Freedmen's Bureau Records: Emily Rodney to Orlando
Brown, April 2, 1866
Emily Rodney writes to protest her being barred from preaching to the black population of Staunton by Frederick Tukey and the Freedmen's Court. She writes that the people should be free to worship as they choose, and complains that she was not given a proper hearing. The attached endorsement by Tukey states his side of the case, in which he argues that Miss Rodney was undermining the unity of the community.
Gen O Brown
April 2d 1866
Last fall about 1st Sept I was sent on a Mission by our church to Staunton Va to look after the Spiritual interest of My People. I found them without any shepherd and worshipping in the abasement of the Church South. I read our discipline to them and almost all of them voted to join our Church numbering about 500; and the list enclosed of 139 names are those who agreed to contribute towards building a A.M.E. Church.

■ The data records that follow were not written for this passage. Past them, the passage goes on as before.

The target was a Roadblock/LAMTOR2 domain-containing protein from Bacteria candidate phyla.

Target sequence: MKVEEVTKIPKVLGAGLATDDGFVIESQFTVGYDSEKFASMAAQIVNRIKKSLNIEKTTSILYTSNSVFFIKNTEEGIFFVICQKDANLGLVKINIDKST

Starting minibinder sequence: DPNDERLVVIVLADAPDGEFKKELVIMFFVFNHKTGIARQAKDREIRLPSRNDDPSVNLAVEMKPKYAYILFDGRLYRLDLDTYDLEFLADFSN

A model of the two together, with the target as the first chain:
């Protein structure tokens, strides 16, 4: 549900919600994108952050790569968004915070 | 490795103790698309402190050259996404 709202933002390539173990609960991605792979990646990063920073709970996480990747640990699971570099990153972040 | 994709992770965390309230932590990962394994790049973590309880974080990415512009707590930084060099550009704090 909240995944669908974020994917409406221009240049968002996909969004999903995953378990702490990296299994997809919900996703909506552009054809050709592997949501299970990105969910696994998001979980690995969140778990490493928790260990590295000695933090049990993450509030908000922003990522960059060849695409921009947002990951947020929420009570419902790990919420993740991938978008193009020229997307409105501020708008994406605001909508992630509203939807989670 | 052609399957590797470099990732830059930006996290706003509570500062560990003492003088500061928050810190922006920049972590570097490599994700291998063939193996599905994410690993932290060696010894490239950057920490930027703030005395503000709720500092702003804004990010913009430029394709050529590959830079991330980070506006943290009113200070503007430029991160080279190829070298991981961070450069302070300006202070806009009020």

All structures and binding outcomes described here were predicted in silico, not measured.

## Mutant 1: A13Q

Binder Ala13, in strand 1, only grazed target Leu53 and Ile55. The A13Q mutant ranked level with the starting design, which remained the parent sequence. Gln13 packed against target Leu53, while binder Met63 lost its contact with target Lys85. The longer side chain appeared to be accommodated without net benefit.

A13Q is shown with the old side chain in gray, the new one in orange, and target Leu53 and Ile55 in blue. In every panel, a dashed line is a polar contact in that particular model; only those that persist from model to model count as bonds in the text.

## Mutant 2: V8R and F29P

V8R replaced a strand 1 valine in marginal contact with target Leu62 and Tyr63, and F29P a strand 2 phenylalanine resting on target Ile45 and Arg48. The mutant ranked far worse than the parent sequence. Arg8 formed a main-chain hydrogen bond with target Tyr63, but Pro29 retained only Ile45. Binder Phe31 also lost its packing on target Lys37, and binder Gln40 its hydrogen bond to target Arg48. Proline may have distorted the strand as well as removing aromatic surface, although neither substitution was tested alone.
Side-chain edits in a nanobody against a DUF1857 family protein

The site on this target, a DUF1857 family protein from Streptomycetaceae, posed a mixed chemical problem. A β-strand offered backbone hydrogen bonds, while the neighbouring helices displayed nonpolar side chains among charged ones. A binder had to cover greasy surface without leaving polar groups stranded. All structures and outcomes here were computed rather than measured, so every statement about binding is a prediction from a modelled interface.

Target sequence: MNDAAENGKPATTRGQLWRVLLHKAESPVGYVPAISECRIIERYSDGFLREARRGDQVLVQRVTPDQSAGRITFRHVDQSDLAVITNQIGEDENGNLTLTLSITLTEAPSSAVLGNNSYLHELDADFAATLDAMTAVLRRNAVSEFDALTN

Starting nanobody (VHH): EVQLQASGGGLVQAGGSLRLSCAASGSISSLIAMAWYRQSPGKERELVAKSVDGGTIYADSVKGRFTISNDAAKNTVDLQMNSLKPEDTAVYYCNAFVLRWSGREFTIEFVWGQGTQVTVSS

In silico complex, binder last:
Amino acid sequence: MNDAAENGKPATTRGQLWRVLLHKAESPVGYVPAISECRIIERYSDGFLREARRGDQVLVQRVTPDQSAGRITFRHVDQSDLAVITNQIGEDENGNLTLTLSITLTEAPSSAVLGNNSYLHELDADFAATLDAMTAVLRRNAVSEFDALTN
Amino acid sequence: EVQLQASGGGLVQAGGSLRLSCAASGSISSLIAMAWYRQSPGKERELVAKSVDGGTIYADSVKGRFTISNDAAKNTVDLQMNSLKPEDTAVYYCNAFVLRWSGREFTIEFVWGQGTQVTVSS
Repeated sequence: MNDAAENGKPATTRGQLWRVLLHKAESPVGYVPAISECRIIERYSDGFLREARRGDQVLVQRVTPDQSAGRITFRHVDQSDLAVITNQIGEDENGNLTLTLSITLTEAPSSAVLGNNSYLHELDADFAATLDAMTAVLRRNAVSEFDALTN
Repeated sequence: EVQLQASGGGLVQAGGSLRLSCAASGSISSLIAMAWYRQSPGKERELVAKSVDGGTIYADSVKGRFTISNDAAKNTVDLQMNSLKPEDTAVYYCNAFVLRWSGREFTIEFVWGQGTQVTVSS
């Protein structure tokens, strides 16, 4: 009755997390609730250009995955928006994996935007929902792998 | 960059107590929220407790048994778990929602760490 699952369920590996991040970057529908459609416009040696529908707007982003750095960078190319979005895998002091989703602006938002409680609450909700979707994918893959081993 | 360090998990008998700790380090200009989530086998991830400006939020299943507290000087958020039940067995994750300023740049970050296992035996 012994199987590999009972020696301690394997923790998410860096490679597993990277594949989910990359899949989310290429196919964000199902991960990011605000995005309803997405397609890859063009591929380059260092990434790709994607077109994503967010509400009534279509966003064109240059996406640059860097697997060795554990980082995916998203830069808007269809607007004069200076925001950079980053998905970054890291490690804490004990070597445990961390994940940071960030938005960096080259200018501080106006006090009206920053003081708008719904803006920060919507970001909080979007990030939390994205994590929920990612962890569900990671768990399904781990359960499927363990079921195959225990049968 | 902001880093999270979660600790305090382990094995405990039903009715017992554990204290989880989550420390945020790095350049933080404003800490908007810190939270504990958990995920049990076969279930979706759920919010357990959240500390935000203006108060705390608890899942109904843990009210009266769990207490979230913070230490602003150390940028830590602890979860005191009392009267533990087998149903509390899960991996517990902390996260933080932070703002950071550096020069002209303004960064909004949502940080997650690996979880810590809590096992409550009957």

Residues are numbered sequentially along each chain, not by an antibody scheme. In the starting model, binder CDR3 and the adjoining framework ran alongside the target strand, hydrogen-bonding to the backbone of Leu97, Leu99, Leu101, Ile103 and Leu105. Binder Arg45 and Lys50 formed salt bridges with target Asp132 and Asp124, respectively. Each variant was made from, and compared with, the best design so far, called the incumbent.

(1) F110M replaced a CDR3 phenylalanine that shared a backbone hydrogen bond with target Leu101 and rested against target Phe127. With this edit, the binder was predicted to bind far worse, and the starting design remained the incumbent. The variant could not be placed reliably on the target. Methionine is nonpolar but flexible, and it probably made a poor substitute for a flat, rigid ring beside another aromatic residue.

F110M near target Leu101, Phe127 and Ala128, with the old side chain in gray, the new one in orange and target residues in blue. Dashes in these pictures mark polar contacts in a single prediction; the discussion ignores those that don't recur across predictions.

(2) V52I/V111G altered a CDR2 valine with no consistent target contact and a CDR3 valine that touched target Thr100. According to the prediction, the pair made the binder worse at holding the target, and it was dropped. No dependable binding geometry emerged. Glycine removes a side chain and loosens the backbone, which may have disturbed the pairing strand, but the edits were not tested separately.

Rev. W. D. Harris by authority from Bishop Payne
a Preacher (Rev. Mat. Marshal to preach for them, who went up and labored with the people very acceptably for 3 or four weeks and the people were willing to unite with our church and were anxious to do so. But Mr. Tukey advised him to let them remain where they were until Spring so Mr. Marshal complied with Mr Tukeys wishes and left them but during the winter the Washington Conference sends a man there who receives Mr. Tukeys cooperation and a portion of the members join the Washington Conference Church we have nothing against their having all the members who desire to belong there but we do ask as in the the name
of Justice and Religious Liberty that the people be allowed to worship God according to the dictates of their consciences and that they be allowed to join the Church of their first Choice, and that your humble servant be allowed to preach and hold meetings with the people in the usual orderly and peaceful Manner. I was sent for by the people, I went and found them divided and in a very unsettled and dissatisfied state, I labored for Union, and love, and peace among them. By false accusations I was summoned to appear before Mr. Tukey who advised me to desist from preaching until some money was raised for the preacher of the W.C. Church. I complied until he went away
I commenced holding my meetings again far away from their place of Meeting and Mr. Tukey summoned me before him, to a trial. I took witnesses along with me but he heard the testimony and statements of my enemies and refused to hear any statement of facts from my friends or witnesses and then decided that I should not hold any more meetings in Staunton and that I should stop preaching there. I told him that I should appeal to you from his decision. He stated that he believed me to be a lady and that my motives were pure. I now respectfully but earnestly ask that I be allowed to continue to hold meetings in a lawful way in Staunton. The people are determined to join the A.M.E. Church and have sent for a Minister to come and organize them into a church according to agreement last fall.